_HOW TO COMPLETE THIS TASK:_ Beginning with the line that has "L105F and P106R" and ending with the line that has "Student: Do R57Y, R58K", retype the entries below exactly, except for the pictures.

+++

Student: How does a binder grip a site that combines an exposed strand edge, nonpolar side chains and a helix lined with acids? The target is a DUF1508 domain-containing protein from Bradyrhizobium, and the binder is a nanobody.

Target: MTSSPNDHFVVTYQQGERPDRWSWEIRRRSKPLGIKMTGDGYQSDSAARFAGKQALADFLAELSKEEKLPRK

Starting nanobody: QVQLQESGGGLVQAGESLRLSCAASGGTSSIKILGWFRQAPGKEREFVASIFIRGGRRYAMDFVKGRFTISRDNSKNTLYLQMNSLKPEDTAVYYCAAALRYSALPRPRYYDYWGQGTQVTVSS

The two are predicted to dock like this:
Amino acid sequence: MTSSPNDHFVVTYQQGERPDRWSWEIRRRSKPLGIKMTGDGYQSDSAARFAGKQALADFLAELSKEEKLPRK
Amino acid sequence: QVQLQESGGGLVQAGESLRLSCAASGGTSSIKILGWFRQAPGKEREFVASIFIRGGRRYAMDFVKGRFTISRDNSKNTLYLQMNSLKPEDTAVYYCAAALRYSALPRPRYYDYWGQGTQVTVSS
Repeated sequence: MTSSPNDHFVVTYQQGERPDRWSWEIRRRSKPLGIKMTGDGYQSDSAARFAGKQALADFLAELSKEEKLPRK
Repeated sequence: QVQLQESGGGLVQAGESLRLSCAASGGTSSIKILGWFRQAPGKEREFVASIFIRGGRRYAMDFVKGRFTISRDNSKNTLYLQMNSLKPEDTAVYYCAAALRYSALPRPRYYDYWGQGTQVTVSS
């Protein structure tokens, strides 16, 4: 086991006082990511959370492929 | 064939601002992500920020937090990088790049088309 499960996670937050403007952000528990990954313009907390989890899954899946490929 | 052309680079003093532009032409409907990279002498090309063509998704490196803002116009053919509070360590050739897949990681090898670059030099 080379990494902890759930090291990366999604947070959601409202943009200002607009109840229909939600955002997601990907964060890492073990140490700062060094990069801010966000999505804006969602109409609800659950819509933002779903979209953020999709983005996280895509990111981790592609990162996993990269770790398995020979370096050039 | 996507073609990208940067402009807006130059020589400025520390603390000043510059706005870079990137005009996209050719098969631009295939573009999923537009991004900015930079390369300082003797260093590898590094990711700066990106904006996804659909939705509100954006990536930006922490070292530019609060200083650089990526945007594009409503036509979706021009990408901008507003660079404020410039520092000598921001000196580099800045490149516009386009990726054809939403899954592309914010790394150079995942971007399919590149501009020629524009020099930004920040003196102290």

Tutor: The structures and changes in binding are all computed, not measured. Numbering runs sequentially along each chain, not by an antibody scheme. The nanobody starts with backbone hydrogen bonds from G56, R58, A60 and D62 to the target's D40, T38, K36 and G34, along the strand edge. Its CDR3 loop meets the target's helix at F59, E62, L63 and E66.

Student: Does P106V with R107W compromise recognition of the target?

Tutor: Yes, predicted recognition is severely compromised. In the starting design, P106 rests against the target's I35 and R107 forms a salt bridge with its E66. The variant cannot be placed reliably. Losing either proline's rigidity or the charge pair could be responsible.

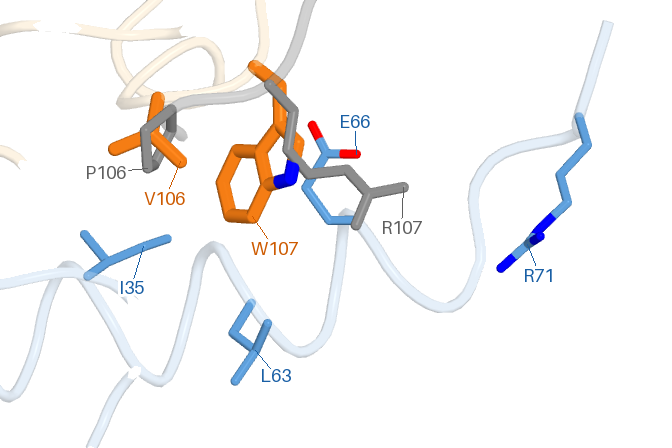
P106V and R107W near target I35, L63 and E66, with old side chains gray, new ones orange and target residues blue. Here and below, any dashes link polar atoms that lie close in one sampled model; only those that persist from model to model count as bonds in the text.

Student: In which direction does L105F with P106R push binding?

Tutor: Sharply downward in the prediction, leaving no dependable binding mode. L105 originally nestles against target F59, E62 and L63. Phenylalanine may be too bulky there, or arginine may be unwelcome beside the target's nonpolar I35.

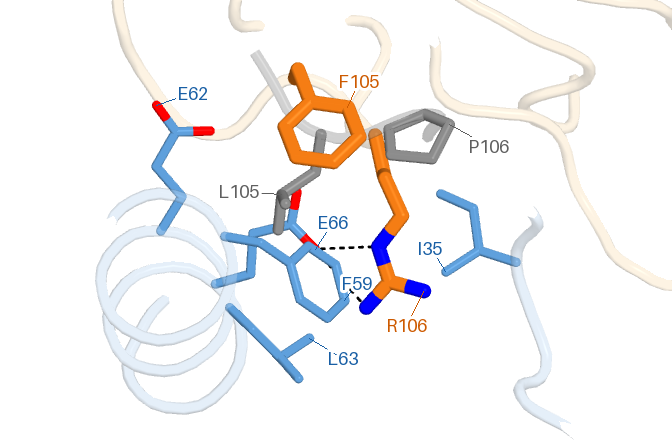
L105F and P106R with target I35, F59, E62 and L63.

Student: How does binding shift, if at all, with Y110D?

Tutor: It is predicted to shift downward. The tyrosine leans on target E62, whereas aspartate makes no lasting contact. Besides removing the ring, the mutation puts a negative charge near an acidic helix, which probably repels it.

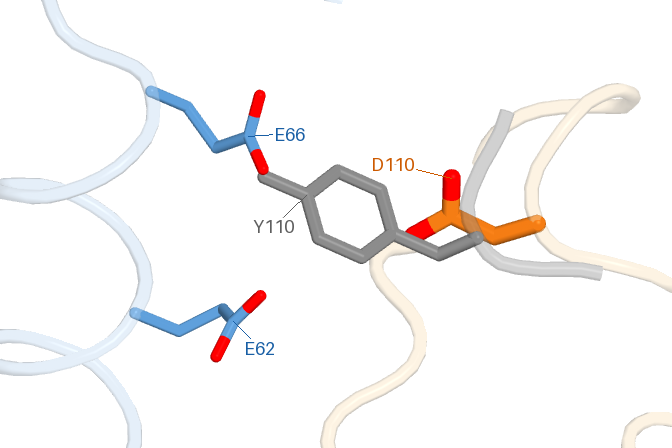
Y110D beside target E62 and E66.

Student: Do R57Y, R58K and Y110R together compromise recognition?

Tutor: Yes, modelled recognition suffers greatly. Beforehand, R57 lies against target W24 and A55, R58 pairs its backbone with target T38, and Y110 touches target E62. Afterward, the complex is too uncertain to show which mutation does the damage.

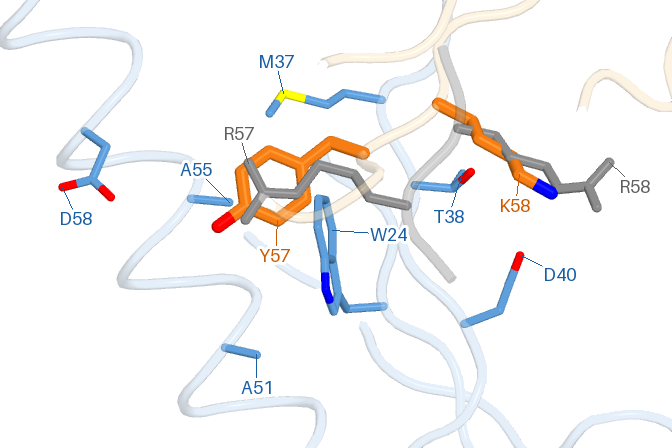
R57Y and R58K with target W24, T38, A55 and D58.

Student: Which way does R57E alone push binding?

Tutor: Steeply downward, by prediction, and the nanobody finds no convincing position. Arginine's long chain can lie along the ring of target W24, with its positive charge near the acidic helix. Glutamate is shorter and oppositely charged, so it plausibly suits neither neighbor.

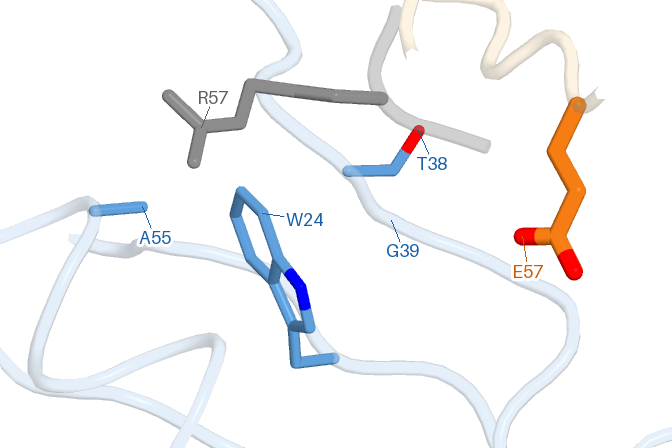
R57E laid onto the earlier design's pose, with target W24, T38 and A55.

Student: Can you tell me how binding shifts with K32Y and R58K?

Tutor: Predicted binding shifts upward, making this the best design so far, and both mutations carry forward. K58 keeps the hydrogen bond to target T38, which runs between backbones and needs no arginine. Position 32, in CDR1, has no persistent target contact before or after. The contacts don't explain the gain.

+++

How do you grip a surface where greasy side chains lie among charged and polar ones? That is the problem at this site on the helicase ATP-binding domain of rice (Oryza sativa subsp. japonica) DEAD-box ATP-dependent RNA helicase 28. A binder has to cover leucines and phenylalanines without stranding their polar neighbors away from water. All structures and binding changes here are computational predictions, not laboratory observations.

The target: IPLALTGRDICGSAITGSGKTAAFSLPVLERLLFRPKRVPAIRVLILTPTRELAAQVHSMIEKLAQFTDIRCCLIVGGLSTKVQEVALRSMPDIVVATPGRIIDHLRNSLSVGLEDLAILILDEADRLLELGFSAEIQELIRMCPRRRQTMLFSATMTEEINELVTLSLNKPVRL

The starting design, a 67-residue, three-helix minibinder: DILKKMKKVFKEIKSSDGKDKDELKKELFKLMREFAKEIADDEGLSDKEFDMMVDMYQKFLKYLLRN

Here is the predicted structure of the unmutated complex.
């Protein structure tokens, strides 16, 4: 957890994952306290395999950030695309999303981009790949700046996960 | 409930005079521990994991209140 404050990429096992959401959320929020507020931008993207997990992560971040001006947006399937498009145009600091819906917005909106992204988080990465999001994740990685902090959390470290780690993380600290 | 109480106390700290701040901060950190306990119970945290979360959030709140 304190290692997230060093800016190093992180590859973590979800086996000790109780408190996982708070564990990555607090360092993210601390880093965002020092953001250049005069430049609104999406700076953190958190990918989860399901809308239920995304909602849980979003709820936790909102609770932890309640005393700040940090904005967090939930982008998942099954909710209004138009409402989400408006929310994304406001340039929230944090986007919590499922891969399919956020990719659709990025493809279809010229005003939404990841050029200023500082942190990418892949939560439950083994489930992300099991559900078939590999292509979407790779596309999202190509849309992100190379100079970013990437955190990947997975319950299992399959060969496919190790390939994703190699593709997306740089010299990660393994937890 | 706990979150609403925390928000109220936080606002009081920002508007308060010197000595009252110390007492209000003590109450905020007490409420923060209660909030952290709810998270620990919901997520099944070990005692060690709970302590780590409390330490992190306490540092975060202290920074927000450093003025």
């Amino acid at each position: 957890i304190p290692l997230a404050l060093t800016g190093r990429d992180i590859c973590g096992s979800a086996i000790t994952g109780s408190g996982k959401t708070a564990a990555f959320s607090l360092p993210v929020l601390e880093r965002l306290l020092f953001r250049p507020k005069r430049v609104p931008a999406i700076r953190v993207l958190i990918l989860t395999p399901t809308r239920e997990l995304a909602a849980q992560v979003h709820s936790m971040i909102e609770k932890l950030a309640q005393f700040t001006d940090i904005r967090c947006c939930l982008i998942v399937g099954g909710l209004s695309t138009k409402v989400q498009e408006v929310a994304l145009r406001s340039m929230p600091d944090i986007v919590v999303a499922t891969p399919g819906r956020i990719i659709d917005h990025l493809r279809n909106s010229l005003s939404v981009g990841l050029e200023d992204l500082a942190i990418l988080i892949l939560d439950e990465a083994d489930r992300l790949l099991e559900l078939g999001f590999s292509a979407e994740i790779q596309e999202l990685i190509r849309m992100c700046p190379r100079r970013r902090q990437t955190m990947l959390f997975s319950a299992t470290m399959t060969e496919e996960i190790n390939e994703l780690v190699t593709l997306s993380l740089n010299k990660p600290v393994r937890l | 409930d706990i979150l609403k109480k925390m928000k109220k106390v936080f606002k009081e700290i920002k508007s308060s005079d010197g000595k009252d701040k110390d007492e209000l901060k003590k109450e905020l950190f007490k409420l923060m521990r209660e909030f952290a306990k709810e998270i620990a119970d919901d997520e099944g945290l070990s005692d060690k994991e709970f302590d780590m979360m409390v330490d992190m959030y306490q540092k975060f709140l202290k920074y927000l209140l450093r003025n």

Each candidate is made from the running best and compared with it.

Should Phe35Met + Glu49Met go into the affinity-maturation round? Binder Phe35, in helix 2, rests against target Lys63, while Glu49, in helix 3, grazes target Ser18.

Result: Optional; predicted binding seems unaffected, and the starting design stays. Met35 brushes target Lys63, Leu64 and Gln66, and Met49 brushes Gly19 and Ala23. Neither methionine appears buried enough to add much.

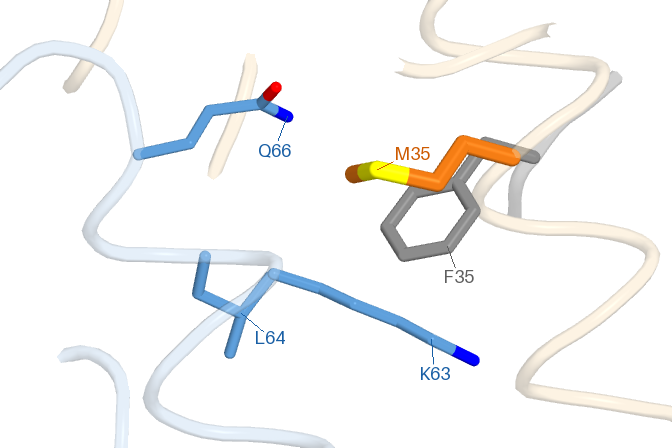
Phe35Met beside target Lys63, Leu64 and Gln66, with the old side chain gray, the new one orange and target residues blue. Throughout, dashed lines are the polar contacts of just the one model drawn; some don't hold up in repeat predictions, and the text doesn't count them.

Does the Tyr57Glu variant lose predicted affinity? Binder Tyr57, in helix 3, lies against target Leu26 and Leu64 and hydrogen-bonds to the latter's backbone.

+++

_RESPONSE:_
L105F and P106R with target I35, F59, E62 and L63.

Student: How does binding shift, if at all, with Y110D?

Tutor: It is predicted to shift downward. The tyrosine leans on target E62, whereas aspartate makes no lasting contact. Besides removing the ring, the mutation puts a negative charge near an acidic helix, which probably repels it.

Y110D beside target E62 and E66.

Student: Do R57Y, R58K and Y110R together compromise recognition?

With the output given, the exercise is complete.